There is power in a name. Primitive cultures often believed that to know the name of something or someone is to have power over it. Much superstition, and "magic" or spell casting has been based in this principle. It fact, even in more modern religions, exorcism can require the name of the possessing power, and certainly the deity that is casting out the demon. You may laugh or ask what does this have to do with leadership?
In our enlightened age, we no longer believe that that kind of power is able to be expressed by invoking the name of some person, object, or power. However, in leadership, there is power in naming things. That is, you can name a practice, a brand, a problem, a role – and in effect by naming it, you are claiming power or authority over it. This is true in the same way explorers and frontiersmen in centuries past claimed land in the name of their king, and named that land, thereby solidifying their claim to it.
Now we recognized that naming is only the beginning of it, and that after naming something, one must define it. One must give it boundaries or shape. One may have to conquer the natives who are "squatting". One may have to colonize it. All of these activities are valuable – but none can be done until the thing has a name.

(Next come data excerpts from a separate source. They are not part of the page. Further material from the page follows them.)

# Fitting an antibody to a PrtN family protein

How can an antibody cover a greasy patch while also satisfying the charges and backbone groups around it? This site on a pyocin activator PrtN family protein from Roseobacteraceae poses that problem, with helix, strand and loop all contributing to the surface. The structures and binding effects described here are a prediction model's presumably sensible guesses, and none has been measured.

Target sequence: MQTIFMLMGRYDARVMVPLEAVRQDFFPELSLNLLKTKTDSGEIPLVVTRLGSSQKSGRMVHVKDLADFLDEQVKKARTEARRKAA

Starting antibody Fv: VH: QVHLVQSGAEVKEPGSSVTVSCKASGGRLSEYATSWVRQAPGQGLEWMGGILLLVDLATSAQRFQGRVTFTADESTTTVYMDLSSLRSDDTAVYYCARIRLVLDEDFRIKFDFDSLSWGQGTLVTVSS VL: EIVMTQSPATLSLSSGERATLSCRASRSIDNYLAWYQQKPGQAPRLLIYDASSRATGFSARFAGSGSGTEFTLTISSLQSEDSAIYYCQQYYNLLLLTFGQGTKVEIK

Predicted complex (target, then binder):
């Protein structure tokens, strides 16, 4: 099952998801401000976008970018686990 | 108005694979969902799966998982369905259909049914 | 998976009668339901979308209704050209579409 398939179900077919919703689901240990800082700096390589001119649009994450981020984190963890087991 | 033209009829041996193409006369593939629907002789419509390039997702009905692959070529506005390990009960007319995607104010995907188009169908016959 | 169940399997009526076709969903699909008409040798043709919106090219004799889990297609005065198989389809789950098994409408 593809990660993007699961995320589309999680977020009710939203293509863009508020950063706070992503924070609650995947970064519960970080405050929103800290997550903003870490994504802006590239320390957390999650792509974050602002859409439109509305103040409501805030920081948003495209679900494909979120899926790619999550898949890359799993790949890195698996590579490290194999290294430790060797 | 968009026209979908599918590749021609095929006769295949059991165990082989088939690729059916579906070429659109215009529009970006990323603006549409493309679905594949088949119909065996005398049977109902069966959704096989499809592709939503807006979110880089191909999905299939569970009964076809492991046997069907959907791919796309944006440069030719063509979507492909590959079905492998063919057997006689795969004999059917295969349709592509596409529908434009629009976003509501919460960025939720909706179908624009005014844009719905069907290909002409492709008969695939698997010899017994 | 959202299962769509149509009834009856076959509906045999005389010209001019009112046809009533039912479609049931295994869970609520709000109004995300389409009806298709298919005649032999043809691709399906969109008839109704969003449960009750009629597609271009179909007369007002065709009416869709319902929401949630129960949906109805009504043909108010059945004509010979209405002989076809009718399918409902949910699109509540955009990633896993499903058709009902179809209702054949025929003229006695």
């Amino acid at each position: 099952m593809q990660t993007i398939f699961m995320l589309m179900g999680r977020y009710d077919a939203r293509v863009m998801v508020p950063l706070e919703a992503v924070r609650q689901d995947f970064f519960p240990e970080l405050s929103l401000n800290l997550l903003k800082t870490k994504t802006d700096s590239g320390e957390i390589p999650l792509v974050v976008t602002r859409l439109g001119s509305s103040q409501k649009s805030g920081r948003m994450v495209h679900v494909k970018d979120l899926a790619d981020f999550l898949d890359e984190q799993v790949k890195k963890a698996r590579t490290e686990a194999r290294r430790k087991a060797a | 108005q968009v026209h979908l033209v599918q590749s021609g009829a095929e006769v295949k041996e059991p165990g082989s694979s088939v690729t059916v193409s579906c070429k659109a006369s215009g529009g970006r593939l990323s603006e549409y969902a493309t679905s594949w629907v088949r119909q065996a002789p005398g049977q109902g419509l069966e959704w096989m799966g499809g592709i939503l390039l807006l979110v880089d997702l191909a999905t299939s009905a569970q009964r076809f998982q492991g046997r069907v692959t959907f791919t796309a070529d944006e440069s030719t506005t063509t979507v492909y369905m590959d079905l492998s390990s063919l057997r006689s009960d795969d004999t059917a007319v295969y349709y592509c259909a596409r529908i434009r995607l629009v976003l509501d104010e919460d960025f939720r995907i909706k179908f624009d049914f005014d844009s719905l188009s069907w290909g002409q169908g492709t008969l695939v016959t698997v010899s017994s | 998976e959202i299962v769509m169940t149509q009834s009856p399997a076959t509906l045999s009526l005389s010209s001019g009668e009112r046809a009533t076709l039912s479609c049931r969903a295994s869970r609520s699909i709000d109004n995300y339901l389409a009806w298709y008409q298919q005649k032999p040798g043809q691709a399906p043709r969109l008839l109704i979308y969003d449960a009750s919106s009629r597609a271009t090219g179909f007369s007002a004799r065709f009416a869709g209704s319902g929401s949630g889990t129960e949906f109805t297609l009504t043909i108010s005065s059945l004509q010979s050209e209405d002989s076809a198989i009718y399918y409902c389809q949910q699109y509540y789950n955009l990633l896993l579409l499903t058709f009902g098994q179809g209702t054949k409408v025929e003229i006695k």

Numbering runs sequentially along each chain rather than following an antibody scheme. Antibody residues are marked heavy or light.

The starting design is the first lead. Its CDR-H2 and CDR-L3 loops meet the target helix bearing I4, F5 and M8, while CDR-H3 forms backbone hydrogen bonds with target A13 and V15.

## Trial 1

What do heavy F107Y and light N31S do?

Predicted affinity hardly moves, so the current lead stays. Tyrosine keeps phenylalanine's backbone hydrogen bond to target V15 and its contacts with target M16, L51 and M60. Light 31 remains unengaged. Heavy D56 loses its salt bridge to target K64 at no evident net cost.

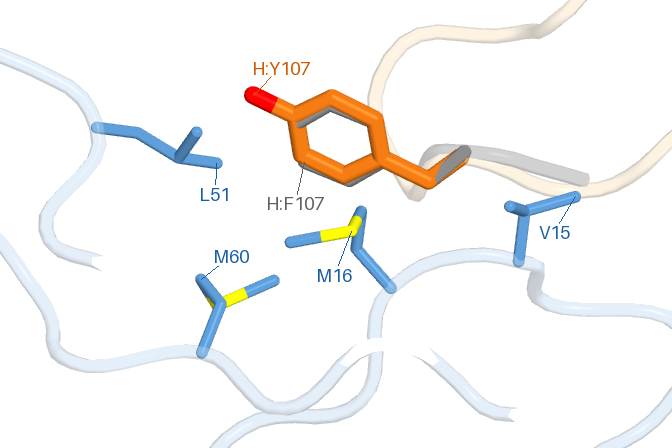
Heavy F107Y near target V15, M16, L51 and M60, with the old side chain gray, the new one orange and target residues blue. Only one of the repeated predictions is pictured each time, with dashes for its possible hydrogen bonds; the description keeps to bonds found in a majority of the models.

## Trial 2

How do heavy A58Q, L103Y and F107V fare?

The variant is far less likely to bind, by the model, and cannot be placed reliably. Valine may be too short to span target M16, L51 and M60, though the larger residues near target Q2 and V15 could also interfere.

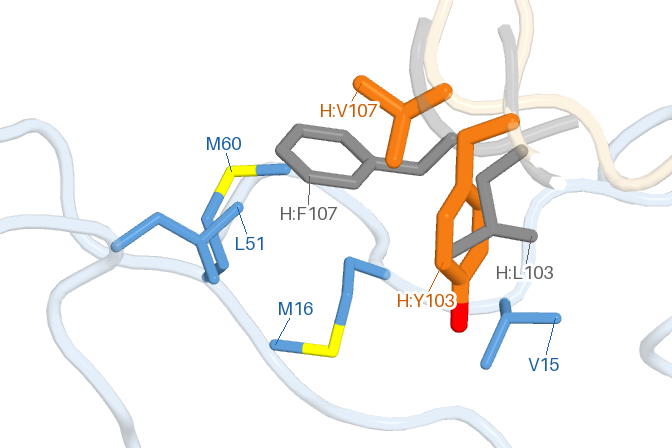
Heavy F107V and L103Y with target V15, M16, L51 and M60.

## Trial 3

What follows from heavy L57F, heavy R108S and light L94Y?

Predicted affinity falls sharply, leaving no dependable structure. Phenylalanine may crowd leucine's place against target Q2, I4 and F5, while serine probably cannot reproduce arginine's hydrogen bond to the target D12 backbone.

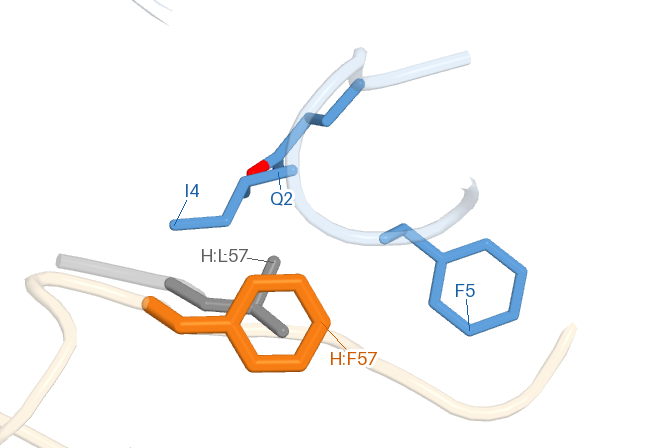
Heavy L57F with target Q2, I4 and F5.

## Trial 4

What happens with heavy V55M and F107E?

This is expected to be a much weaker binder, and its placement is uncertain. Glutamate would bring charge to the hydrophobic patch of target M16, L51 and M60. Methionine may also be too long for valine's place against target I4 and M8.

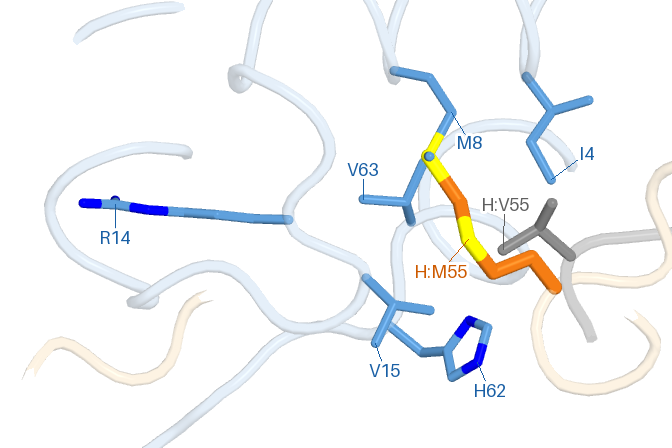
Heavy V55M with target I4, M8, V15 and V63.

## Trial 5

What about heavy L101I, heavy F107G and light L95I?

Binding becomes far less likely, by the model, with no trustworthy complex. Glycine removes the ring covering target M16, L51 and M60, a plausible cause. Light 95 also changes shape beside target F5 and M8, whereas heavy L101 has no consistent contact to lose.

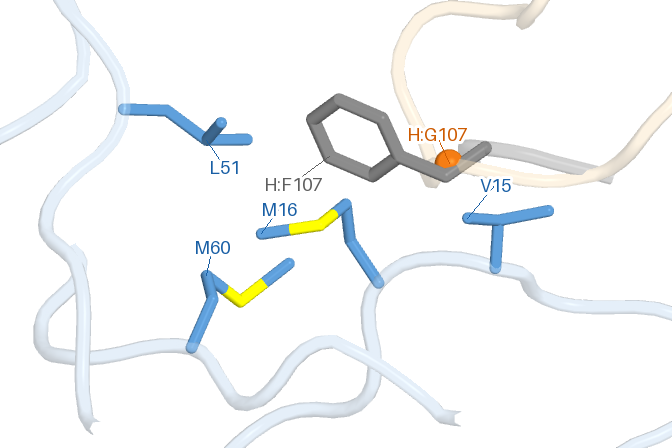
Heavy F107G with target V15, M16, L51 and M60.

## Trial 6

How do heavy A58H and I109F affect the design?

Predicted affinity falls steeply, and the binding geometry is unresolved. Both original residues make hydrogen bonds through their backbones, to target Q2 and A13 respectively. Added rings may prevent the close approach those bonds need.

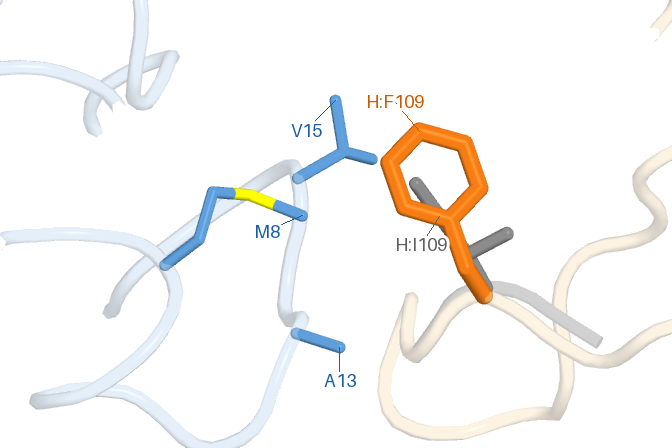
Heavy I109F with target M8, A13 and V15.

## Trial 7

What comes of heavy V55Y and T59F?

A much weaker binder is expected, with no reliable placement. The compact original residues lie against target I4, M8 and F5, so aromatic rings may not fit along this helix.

So why is this important? Because names are important. Names have denotative and connotative meaning, they imply specific meaning. In fact, at times, by naming something, you confer definition, and boundaries and shape to something without intending to. Carelessly naming things can cause confusion, and can make subsequent colonization and conquest difficult. If the name is ambiguous, then it needs to be separated by the definition from the other similar things. If a name is meaningless, then it survives on the establishment of a definition or a brand. If the name is misleading (i.e. you call something by a name that confers the wrong definition, boundary, or shape) then you will spend all of your energy explaining it.
Here are some tips or ideas for naming things:
Problems – Names should express impact and/or cause if known. Often problems are named for symptoms, and this can be misleading. (e.g. Client trades delayed by network firewall outage vs. Trader order entry application is unavailable)
Roles – Names should confer responsibility, more than activity. Often roles are based on industry categories or HR constructs, but may those may not be team or project specific. (e.g. Software Quality Analyst vs. Tester)
Practices – Names should articulate principle and activity. (e.g. Domain Driven Design vs. eXtreme Programming)
So when you have the opportunity to name something, take advantage, and then use the name to drive clarity and urgency into the situation, rather than ambiguity, confusion, or apathy.